EXERCISE INSTRUCTIONS: Look through the data below and return each line where "binding" appears.

(Stored items from a collection)
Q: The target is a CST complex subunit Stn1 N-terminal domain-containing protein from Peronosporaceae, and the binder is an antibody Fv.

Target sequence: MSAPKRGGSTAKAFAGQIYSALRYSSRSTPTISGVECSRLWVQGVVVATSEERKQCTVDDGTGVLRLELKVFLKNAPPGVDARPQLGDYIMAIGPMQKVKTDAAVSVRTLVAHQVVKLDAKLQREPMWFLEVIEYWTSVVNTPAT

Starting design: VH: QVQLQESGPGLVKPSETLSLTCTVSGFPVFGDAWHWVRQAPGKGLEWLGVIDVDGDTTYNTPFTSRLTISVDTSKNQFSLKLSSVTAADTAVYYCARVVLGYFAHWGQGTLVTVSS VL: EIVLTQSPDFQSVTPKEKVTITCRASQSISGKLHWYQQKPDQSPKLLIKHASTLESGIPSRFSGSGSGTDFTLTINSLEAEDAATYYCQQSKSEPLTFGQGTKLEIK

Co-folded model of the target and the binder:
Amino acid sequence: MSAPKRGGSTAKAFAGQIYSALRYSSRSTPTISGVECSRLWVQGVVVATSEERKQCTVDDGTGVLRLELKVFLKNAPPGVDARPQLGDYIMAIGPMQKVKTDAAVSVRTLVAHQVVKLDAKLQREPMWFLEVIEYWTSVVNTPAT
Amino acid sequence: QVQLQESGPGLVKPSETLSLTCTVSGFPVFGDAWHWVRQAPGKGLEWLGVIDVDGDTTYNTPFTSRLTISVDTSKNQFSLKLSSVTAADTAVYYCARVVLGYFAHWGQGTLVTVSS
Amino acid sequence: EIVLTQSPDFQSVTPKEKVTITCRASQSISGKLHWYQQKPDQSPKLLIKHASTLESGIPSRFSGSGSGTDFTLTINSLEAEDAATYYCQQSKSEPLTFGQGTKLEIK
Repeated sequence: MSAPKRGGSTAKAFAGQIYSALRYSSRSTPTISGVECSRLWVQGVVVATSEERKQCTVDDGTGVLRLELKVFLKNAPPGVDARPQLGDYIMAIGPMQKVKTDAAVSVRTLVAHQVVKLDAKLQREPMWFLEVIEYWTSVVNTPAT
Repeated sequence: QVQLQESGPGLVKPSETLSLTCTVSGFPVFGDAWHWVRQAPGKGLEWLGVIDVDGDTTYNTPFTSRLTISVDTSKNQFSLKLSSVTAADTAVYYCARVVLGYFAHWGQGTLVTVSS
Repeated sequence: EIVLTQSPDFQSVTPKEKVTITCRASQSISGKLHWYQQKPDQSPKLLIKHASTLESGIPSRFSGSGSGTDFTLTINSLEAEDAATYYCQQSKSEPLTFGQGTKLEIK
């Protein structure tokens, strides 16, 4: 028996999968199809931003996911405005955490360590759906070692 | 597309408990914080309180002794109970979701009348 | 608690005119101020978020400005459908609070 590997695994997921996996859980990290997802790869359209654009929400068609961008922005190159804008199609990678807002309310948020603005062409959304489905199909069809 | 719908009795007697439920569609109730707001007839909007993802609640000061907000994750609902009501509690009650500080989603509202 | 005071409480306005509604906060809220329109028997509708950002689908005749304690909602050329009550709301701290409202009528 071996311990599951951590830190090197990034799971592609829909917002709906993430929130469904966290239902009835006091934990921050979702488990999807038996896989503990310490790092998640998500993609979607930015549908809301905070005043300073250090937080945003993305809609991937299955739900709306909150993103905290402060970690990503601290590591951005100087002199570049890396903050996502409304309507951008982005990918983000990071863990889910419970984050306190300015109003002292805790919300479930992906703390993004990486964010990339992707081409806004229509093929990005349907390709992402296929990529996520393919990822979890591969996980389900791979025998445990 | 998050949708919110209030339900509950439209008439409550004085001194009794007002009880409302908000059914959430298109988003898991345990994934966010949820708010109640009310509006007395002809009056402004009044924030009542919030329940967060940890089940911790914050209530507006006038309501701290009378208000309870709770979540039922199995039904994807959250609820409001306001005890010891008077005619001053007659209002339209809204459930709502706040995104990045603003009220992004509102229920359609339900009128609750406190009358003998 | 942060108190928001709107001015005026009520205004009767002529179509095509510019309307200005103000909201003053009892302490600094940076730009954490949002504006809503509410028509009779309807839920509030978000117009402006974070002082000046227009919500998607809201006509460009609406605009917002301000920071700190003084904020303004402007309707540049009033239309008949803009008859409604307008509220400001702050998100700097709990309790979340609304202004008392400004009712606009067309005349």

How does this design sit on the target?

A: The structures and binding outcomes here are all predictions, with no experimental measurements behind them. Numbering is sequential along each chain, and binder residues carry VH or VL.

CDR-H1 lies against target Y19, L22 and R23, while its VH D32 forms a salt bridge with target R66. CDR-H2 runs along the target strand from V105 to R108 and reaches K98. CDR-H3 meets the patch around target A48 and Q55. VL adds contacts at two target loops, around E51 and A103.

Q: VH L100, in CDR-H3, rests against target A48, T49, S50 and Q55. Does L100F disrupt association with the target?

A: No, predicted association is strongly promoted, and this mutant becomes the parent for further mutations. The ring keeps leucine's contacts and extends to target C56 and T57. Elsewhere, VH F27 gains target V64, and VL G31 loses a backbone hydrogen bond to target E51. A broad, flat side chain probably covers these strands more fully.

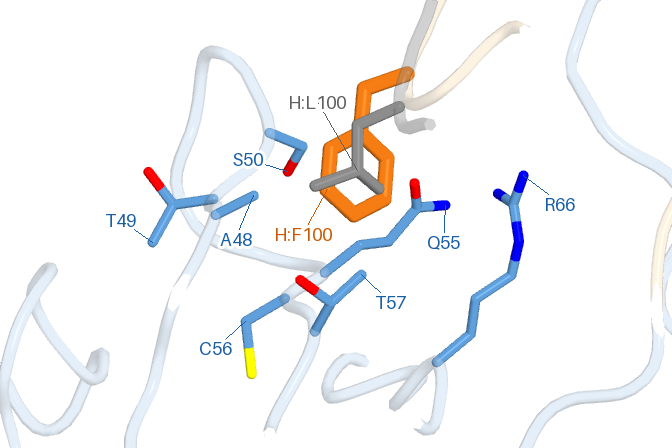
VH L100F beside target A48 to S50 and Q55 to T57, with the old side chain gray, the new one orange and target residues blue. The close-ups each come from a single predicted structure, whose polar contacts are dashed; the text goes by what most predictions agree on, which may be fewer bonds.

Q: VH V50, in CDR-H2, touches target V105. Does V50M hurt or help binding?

OUTPUT OF THE EXERCISE:
A: The structures and binding outcomes here are all predictions, with no experimental measurements behind them. Numbering is sequential along each chain, and binder residues carry VH or VL.
Q: VH V50, in CDR-H2, touches target V105. Does V50M hurt or help binding?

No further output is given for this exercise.